The company is one of the few remaining vendors that promotes the concept of using a single 802.11 "God Box" to cover, secure, and manage the office air space. Most other major networking vendors and startups use multiple access points managed via a central switch or controller to provide coverage in the enterprise.

So with its new supply deal and flush with VC cash, is the concept of the wireless God Box undergoing a revival?

Naturally, the startup's director of marketing, John DiGiovanni, thinks so, even as he rejects the idea that Xirrus has much in common with the ghosts of big-box vendors past, like Vivato. (See It's Official: Vivato Winds Down.)

"I wouldn't necessarily call it a 'big box.' I'd characterize this as the next step," he claims. "It is disruptive in the sense that nobody has thought of using a wireless LAN this way before, using all the non-overlapping channels."

The firm offers wireless LAN array products that can deliver up to a gigabyte of capacity using 12 distinct 802.11a (54 Mbit/s over 5GHz) and four configurable b/g radios. These are coupled with a fixed array of directional antennas with a 60-degree beam width and 7dB of gain to offer twice the range of standard 802.11 kit. (See Reinventing the WLAN Wheel?.)

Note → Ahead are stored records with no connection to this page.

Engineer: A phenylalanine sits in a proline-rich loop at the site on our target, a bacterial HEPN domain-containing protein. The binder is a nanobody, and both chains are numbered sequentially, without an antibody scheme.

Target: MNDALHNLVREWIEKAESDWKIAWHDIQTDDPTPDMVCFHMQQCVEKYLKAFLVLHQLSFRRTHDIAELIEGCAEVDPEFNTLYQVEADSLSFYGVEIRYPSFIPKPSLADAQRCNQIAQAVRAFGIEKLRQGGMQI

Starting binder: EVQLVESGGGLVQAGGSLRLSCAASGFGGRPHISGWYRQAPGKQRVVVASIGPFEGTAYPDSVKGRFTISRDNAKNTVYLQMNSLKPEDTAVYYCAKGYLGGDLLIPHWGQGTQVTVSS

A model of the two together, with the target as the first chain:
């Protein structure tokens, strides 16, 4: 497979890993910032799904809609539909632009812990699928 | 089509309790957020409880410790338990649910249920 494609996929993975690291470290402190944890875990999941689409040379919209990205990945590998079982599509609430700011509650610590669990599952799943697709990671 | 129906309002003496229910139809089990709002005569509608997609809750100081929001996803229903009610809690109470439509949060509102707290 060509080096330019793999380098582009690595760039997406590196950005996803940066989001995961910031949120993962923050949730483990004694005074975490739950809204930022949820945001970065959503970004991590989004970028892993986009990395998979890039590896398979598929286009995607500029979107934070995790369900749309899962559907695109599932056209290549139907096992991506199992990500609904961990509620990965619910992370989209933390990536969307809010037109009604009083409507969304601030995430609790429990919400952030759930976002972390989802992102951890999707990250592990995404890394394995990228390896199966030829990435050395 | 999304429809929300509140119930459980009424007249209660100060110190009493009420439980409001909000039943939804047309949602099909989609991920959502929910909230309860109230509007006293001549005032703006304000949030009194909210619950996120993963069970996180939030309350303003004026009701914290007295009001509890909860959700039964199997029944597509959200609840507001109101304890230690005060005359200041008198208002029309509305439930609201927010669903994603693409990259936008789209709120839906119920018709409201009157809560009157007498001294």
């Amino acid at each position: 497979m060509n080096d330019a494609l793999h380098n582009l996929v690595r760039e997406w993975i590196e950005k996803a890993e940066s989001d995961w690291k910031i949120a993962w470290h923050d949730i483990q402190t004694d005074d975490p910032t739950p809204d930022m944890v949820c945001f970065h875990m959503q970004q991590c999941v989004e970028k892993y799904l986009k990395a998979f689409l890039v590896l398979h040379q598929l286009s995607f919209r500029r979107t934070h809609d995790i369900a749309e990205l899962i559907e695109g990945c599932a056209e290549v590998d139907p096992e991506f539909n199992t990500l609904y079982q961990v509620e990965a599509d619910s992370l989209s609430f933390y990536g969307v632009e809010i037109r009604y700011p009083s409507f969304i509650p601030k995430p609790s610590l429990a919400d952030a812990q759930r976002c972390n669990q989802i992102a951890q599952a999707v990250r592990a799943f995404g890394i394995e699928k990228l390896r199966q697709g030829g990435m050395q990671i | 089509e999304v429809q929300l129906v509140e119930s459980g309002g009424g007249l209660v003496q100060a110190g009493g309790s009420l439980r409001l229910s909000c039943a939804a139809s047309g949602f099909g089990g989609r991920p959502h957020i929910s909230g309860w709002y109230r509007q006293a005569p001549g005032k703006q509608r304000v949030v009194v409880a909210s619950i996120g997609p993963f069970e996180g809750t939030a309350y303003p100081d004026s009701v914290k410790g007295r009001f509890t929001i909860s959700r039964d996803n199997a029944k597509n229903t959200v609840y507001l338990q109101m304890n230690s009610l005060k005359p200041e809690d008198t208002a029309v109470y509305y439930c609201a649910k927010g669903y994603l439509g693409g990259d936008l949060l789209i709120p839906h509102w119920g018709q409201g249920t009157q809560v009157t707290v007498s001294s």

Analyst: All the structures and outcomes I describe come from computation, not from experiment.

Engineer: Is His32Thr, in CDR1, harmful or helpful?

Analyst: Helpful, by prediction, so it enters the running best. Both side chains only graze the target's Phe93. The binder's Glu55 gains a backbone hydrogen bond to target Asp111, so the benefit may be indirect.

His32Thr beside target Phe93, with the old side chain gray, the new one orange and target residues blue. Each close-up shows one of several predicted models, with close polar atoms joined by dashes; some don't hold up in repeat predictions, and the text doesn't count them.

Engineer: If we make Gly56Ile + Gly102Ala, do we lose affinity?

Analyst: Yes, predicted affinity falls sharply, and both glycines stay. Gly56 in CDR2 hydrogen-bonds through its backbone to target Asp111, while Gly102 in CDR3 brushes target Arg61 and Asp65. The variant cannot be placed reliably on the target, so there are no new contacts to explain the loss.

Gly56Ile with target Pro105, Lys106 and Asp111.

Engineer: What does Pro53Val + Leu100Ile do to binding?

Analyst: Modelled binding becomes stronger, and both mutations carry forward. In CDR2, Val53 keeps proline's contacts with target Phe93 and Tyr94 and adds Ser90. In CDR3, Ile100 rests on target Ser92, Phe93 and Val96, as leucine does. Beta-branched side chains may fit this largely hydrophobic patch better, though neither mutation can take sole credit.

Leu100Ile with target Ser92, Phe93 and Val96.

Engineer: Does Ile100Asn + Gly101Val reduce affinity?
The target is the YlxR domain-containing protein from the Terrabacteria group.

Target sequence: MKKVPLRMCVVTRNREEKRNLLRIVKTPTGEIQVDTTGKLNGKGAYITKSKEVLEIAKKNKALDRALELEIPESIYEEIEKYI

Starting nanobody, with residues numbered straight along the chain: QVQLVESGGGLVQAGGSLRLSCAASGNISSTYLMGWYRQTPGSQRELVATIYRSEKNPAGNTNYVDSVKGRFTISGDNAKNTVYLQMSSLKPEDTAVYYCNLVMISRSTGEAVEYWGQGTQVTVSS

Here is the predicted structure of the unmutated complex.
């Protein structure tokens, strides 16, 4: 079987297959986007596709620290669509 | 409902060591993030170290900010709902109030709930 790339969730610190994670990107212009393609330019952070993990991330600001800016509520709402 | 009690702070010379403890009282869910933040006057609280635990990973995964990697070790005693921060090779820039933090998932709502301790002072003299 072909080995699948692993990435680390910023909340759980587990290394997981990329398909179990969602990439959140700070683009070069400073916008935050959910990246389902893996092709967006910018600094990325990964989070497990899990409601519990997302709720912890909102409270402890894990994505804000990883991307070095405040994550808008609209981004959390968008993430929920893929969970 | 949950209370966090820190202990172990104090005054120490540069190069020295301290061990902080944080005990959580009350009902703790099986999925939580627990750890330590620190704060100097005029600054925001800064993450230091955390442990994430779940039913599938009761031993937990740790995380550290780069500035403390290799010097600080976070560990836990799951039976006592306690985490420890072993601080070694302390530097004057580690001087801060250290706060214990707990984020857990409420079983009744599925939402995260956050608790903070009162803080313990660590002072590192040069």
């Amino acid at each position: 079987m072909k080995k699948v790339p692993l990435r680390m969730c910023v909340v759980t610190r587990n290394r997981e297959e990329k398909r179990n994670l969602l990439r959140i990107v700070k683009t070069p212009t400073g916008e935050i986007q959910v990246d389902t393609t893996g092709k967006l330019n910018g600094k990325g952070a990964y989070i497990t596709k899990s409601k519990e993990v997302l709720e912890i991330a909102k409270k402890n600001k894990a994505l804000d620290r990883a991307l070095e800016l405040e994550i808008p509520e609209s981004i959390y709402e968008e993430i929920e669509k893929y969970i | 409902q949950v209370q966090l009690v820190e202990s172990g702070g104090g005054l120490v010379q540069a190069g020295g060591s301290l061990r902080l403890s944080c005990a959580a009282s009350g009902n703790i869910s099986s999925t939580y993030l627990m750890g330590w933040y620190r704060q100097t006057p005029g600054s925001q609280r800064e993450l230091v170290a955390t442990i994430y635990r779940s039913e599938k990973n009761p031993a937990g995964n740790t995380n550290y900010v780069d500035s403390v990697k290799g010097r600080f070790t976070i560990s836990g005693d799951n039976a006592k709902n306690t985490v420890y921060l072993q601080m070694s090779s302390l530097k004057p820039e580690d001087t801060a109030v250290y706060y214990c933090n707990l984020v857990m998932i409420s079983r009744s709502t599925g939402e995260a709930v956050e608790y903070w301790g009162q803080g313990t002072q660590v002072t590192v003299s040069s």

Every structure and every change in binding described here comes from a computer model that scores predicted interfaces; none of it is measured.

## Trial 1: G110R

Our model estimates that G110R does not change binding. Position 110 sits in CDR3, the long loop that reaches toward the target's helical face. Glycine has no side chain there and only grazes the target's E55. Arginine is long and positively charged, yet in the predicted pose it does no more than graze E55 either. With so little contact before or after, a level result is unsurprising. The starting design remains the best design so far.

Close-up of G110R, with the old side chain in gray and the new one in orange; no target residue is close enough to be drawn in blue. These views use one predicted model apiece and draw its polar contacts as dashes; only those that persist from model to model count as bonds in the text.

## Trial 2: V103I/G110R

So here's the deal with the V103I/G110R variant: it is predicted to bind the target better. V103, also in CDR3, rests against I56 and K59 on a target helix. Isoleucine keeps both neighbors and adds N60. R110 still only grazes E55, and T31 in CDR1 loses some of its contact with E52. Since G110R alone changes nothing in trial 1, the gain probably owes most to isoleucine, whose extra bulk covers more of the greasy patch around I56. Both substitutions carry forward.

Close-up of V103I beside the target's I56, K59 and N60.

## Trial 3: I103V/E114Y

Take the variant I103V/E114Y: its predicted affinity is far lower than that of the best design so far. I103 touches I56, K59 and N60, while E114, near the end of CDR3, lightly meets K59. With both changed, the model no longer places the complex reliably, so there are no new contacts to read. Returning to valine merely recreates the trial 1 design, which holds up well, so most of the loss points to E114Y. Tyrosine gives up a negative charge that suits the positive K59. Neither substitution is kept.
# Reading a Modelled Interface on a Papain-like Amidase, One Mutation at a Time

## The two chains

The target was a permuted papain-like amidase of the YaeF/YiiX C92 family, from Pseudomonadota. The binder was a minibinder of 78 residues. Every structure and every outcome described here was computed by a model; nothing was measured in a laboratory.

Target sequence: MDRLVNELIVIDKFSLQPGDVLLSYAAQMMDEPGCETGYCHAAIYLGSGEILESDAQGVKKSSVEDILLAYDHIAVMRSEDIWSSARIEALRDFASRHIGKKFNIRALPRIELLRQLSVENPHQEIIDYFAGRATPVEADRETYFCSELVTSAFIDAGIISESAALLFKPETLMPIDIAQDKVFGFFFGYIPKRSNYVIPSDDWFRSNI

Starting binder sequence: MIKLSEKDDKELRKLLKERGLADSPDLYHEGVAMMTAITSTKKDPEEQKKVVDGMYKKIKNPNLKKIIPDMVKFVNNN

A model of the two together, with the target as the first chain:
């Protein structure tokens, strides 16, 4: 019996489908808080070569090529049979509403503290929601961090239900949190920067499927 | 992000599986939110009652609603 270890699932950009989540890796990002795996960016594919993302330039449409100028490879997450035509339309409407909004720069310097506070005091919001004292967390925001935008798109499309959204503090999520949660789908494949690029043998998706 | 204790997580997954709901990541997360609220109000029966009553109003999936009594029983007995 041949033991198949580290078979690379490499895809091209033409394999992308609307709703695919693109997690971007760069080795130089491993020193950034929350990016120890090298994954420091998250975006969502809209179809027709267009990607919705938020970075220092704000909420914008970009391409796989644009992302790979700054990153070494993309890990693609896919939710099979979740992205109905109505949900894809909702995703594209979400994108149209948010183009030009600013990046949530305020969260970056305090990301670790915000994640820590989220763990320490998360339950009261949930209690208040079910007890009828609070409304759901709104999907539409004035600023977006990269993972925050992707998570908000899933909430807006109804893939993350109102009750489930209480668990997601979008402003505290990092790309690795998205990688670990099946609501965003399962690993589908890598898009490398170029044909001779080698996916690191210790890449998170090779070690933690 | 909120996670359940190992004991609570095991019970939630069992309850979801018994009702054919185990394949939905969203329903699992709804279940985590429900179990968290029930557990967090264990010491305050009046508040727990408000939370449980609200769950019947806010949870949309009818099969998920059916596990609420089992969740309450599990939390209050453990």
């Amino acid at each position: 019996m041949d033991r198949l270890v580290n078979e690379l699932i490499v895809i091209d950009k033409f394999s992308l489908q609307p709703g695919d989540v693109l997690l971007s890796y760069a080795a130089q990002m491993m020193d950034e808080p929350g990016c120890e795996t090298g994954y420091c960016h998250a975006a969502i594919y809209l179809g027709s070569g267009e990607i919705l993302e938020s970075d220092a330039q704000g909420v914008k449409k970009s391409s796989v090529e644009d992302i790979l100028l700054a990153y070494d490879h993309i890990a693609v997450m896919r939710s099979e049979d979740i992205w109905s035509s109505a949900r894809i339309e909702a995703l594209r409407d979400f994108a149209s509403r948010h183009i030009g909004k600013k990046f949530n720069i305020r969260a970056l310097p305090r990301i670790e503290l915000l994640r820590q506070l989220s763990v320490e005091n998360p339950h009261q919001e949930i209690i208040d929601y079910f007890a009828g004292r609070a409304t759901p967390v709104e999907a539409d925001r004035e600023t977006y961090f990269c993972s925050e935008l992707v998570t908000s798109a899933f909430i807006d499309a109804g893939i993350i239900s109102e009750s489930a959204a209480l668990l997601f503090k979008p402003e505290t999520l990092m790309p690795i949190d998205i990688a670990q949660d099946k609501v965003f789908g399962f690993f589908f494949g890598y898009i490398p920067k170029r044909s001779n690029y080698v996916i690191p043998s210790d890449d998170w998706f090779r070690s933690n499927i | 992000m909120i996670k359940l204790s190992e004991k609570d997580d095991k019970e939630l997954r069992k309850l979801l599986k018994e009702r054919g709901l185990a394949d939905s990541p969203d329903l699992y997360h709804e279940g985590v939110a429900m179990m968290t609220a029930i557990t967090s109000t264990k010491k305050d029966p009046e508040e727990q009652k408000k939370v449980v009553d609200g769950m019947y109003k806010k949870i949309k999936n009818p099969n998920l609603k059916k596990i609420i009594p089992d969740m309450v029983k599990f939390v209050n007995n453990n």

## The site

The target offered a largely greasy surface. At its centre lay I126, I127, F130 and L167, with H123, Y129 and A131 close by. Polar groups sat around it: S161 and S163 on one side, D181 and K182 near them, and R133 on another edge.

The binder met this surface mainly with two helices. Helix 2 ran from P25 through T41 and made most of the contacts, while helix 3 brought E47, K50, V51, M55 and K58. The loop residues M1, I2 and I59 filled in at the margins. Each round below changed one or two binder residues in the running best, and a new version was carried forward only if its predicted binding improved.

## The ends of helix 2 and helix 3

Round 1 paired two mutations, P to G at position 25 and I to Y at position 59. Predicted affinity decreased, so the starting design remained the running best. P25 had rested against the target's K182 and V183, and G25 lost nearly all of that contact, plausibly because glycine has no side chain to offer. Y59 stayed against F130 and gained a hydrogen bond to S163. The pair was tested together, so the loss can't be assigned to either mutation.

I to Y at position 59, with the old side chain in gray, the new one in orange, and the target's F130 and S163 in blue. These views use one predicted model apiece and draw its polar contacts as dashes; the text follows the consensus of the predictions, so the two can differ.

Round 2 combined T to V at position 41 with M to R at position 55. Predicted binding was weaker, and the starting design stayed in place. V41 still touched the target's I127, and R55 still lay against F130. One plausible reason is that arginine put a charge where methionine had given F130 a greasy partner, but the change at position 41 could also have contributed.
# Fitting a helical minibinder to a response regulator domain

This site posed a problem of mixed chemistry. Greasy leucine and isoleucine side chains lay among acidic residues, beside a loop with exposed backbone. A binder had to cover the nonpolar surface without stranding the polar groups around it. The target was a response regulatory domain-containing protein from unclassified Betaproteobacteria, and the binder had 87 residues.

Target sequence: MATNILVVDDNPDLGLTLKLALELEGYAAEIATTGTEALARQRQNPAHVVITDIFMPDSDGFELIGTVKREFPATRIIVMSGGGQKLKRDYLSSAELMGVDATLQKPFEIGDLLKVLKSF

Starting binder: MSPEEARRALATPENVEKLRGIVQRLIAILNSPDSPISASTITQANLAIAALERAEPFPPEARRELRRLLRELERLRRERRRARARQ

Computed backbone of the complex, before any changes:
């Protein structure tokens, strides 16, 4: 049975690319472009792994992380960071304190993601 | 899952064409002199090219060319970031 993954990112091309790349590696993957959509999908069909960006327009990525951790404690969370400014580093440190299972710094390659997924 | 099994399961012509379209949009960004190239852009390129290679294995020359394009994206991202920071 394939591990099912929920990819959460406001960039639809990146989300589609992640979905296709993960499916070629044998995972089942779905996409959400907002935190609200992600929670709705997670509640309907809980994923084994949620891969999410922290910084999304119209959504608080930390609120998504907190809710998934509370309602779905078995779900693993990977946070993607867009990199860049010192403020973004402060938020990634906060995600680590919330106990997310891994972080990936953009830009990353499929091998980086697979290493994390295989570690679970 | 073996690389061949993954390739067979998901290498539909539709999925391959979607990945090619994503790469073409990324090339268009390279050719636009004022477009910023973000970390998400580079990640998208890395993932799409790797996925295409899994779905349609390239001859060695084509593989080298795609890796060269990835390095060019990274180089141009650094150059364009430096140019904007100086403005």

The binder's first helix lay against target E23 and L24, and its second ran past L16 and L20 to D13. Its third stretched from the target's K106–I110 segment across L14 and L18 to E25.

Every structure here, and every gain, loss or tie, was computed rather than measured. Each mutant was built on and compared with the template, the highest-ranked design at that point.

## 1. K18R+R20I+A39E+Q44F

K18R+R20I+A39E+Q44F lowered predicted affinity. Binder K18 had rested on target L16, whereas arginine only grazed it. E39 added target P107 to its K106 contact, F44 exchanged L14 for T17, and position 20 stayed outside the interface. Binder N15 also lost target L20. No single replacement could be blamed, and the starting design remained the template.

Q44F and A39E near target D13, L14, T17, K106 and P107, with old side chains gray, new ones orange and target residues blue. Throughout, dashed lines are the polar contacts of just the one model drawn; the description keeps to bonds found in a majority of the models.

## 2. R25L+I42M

To get around the interference problems that enterprises might expect when ganging together 16 APs in a small area, Xirrus treats each radio as part of one big AP with multiple, non-overlapping channels, which are managed using the controller embedded in the large pizza-shaped Xirrus boxes. [Ed note: Think more extra-large deep dish than a thin crust personal pie.]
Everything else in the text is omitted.